In Muslim tradition, Cain was born with a twin sister named Aclima, and Abel with a twin sister named Azura. Adam wished Cain to marry Abel's twin sister (Azura) and Abel to marry Cain's (Aclima). Cain did not consent to this arrangement, and Adam proposed to refer the question to God by means of a sacrifice. God rejected Cain's sacrifice to signify his disapproval of his marriage to his twin sister Aclima, and Cain slew his brother in a fit of jealousy.

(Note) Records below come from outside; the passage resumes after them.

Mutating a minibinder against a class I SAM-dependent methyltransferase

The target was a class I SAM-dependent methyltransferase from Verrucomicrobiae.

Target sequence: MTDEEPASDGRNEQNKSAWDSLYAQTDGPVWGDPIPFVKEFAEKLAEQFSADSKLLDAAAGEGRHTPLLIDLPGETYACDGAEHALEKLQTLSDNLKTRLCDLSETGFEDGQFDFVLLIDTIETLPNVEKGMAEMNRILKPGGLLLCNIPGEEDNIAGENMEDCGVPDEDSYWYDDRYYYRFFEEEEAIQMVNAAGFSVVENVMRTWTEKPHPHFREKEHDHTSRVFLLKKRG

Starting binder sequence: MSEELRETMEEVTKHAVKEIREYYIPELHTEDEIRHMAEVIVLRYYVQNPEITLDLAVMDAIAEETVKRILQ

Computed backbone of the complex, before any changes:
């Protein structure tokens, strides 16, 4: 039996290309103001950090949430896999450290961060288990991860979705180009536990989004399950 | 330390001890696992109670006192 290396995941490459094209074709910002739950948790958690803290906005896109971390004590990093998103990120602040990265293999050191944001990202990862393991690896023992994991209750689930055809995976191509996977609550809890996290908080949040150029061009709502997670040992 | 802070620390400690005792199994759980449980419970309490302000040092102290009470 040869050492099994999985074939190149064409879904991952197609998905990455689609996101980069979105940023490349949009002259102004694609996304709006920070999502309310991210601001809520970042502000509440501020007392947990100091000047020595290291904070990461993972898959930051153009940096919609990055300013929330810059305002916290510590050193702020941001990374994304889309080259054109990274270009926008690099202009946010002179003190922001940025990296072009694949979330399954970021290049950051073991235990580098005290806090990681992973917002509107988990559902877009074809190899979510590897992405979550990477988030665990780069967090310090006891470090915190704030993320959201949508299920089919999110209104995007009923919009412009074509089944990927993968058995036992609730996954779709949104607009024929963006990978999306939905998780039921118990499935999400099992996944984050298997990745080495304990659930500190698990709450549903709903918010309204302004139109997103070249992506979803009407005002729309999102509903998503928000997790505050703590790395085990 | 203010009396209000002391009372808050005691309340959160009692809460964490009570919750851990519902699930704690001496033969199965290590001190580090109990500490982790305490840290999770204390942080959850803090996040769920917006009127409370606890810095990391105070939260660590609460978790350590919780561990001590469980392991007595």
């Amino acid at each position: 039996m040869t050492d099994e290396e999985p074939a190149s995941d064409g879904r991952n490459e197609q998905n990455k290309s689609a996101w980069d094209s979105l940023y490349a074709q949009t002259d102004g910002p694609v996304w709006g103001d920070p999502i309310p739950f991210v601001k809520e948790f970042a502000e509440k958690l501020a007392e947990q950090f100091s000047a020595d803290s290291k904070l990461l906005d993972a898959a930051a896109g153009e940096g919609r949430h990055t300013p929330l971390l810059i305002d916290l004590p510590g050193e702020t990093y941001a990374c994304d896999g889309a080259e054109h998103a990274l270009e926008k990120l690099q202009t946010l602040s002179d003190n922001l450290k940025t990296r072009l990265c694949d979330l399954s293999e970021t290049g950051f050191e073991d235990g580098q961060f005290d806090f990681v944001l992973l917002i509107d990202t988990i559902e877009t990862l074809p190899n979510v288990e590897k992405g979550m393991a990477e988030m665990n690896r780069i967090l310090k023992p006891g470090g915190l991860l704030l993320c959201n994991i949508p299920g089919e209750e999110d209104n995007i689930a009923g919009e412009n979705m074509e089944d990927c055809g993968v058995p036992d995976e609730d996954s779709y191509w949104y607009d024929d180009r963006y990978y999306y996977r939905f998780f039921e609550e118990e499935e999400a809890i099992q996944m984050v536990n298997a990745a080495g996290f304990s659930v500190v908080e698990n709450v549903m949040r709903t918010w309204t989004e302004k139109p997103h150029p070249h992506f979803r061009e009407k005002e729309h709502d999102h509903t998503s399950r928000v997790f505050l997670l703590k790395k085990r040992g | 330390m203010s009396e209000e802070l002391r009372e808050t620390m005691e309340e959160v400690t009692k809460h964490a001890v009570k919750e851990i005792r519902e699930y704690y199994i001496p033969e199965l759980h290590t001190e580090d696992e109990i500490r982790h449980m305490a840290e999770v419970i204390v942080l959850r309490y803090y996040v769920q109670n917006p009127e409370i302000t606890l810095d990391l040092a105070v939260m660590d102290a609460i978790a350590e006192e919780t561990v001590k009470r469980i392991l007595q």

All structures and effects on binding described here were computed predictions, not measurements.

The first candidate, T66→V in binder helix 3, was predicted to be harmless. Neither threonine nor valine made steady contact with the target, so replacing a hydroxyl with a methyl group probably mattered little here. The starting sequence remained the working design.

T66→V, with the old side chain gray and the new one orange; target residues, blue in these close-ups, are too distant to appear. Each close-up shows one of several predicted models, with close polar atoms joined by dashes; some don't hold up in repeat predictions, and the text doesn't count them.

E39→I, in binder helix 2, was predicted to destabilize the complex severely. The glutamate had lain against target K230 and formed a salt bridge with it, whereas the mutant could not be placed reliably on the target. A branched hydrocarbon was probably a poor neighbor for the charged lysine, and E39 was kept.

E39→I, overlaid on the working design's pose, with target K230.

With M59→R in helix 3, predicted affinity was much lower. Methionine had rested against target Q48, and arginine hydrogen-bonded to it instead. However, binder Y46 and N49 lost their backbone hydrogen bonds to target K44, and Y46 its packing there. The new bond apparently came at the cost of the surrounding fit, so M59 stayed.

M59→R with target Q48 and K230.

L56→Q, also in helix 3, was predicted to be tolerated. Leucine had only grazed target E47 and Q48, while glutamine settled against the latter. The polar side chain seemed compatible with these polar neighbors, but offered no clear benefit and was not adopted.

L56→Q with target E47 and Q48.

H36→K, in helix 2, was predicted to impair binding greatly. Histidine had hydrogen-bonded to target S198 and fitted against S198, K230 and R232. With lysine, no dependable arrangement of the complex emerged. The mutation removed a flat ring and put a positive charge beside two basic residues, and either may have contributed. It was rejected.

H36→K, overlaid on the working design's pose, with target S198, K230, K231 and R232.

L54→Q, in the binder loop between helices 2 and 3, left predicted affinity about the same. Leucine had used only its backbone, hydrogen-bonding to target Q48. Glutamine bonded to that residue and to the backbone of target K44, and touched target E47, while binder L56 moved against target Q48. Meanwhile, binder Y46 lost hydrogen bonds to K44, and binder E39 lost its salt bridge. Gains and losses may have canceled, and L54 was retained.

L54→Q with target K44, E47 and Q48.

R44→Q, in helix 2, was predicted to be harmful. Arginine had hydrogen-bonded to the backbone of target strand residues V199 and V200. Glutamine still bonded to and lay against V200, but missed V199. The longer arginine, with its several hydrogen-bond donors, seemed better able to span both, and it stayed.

In another Muslim tradition, Cain's twin sister was named Lusia, while Aclima was Abel's twin sister.

In different sources, this name appears as Aclimah, Aclimia, Aclimiah, Klimia. In the Cave of Treasures she is called Qelima.

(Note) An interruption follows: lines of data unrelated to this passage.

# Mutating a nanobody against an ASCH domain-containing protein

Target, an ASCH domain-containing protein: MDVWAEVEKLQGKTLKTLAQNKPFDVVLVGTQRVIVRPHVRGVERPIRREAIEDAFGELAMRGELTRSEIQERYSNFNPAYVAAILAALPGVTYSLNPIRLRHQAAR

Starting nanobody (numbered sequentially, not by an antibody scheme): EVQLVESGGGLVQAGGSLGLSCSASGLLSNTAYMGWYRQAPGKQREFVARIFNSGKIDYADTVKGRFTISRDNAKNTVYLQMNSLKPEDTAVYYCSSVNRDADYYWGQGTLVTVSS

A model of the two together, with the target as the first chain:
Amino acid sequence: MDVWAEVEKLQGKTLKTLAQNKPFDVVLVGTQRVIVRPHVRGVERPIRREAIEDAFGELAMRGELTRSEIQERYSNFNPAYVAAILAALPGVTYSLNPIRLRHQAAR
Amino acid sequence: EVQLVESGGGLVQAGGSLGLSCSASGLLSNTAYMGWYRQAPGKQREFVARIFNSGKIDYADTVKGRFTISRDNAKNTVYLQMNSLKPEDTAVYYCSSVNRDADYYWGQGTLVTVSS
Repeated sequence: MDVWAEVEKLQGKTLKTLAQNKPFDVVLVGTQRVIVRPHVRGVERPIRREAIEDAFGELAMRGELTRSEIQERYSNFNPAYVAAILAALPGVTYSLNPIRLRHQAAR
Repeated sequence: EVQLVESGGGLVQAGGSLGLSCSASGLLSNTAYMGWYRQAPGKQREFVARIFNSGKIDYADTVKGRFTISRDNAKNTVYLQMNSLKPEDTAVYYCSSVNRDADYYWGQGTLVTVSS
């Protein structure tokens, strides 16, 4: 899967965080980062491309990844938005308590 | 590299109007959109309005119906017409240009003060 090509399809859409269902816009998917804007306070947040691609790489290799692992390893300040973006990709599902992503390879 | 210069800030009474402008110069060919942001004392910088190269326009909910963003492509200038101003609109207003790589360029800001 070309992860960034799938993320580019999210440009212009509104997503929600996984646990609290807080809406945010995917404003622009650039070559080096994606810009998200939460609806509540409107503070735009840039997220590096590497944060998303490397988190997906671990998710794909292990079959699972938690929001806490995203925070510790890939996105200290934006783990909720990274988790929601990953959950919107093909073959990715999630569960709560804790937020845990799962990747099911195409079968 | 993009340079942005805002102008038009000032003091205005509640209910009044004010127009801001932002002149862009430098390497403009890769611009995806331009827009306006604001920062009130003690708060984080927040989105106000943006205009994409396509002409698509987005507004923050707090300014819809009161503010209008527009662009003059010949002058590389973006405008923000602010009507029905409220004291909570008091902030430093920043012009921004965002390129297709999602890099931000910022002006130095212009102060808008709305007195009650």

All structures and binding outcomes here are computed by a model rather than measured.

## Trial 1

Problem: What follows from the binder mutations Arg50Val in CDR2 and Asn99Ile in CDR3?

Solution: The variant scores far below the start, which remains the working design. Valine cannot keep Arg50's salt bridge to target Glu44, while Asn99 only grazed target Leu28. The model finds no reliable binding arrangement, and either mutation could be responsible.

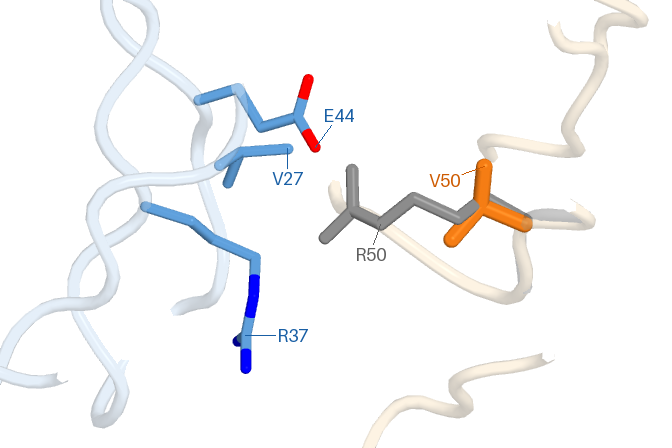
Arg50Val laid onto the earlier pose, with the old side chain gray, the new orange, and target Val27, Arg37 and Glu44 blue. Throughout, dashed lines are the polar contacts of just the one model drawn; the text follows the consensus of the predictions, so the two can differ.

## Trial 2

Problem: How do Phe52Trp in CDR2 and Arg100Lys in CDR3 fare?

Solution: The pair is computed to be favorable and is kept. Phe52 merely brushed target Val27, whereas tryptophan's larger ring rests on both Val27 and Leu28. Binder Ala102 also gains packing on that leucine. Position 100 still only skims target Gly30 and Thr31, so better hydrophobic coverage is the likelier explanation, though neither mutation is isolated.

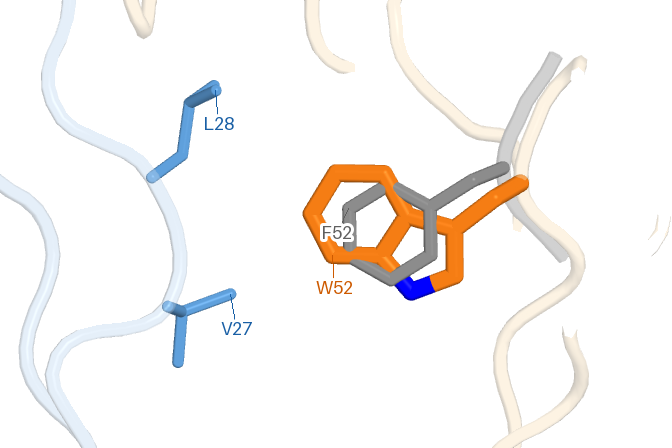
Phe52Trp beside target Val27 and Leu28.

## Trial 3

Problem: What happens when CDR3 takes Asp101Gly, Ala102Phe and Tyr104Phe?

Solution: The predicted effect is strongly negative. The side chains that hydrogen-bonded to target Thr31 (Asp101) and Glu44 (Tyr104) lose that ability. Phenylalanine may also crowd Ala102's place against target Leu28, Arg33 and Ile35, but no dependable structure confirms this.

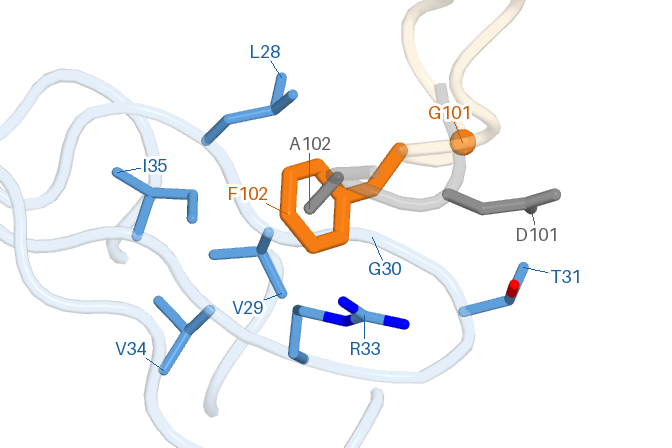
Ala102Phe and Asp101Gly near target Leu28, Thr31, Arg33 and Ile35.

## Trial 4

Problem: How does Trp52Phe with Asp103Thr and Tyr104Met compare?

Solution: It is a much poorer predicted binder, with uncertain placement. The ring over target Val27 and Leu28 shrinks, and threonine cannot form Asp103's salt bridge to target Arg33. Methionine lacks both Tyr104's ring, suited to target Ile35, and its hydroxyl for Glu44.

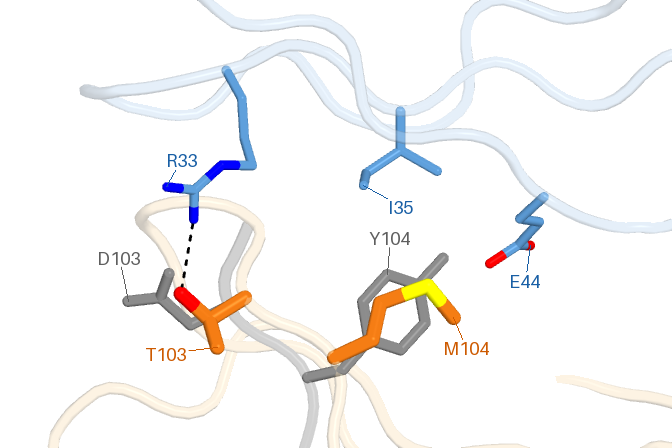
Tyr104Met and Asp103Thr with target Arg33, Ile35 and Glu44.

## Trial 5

Some sources in the Eastern Orthodox traditions give Cain's twin sister the name Calmana, Calmanna, Azrun, or Luluwa Azura.

In the Jewish work Seder Hadorot, Cain's twin sister is called Kalmana, and Abel's twin sister called Balbira.

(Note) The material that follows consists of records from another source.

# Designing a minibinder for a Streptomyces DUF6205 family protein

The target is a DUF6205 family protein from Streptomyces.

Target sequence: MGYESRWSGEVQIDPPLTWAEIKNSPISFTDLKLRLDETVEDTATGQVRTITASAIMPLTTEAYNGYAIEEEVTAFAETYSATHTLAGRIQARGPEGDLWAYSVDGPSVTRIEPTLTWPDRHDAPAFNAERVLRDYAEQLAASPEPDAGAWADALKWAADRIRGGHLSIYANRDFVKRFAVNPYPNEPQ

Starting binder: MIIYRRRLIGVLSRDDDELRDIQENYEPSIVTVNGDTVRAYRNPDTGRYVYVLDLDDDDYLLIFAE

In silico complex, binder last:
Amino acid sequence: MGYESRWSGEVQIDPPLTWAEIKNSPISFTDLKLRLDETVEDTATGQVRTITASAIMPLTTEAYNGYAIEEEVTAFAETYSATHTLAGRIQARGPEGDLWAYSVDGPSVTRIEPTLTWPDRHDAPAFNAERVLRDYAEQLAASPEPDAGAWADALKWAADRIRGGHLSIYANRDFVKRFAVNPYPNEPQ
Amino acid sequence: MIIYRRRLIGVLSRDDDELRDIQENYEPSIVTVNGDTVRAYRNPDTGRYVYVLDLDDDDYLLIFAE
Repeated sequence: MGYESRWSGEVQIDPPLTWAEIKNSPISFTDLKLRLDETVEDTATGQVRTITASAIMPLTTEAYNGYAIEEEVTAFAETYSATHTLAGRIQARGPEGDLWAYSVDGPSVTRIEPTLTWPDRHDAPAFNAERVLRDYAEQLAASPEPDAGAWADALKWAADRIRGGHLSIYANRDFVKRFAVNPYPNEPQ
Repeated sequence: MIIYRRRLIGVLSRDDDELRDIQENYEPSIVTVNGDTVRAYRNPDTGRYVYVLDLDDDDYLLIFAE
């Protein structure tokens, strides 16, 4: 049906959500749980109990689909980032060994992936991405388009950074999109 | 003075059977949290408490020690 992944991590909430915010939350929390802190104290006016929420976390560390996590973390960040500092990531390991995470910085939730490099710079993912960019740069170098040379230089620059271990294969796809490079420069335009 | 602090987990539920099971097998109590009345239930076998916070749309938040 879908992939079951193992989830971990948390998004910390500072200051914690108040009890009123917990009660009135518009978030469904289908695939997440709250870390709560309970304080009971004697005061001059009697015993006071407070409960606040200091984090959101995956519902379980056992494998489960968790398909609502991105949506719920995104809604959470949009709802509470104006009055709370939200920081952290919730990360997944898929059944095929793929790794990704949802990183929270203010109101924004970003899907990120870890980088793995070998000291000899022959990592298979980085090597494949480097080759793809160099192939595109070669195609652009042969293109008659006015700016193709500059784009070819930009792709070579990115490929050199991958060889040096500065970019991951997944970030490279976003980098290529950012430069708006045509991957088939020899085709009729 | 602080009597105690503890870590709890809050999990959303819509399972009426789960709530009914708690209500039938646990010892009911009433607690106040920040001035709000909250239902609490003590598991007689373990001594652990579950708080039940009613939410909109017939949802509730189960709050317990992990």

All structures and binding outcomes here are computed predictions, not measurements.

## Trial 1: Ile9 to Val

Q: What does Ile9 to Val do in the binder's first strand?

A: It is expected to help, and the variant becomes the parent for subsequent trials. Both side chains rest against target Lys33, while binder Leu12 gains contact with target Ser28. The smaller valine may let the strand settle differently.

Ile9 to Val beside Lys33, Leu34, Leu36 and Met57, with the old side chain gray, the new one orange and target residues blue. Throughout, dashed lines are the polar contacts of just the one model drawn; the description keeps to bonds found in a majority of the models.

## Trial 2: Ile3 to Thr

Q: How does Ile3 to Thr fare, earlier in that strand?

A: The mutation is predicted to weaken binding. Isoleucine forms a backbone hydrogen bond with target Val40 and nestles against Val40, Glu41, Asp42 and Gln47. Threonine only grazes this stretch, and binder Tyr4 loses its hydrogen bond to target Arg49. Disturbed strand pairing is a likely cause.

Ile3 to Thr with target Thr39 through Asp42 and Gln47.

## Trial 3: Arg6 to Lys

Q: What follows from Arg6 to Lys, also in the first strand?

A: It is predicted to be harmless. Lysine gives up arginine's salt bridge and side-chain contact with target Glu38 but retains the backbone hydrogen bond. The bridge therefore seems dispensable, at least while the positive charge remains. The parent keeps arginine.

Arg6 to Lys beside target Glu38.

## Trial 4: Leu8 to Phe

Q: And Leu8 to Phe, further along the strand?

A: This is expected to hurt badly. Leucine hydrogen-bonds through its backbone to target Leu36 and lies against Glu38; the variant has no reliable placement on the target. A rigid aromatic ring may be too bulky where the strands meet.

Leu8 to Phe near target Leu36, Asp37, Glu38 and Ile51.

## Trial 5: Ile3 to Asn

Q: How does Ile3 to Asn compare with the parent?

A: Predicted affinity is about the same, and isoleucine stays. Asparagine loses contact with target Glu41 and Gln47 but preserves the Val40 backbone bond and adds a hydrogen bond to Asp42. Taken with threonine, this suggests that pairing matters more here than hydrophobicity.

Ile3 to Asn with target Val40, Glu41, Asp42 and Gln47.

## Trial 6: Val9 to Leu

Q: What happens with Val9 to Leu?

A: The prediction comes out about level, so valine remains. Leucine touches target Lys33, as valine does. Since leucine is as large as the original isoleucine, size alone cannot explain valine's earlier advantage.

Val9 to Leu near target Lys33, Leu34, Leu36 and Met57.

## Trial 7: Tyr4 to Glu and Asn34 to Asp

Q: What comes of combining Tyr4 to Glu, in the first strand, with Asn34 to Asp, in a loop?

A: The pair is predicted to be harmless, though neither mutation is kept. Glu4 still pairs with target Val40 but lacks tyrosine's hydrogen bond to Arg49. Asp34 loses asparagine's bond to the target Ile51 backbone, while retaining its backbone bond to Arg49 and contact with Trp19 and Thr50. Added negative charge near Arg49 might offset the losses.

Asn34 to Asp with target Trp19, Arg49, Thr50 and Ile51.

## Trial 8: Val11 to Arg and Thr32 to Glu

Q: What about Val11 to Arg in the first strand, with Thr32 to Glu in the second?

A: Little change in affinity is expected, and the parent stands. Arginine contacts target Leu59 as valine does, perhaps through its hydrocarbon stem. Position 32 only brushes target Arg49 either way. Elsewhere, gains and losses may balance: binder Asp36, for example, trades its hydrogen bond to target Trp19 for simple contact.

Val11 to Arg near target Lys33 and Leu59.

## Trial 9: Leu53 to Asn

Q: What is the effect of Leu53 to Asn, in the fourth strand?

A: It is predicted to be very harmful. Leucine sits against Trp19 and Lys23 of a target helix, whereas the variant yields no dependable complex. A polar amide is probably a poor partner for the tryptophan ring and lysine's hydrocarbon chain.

Cain's sister is named Kalmana in the Apocalypse of Pseudo-Methodius (first Greek redaction) II.1., and Calmana in the Golden Legend. The poet Petrus Riga (1140–1209) included Calmana in his famous poem Aurora, and this could have been a source for her appearance in Peter Comestor's Historia Scholastica. Comestor's Biblical narrative text then served as the standard textbook for Biblical education for centuries.

In an Armenian work republished in 1966, Cain's twin sister was named Cainan.

In the 6th-century apocryphal work Conflict of Adam and Eve with Satan, Cain's wife and twin is named Luluwa.

According to the Book of Jubilees, Âwân (also Awan, Avan or Aven, from Hebrew אָוֶן aven "vice", "iniquity", "potency") was the wife and sister of Cain and the daughter of Adam and Eve.

==Twin sister of Abel==

Azura (also Âzûra, (Note: "Azura" was considered Abel's twin in some traditions, and the Book of Jubilees tells us that Abel was born 71–77 A.M., while "Âzûra" in the Book of Jubilees (who was claimed to be Seth's wife), was born 134–140 A.M. This may indicate Azura and Âzûra were two separate figures.) Aclima, or Balbira) was the daughter of Adam and Eve, the twin of Abel, and both the wife and sister of Seth, as described in chapter 4 of the Book of Jubilees.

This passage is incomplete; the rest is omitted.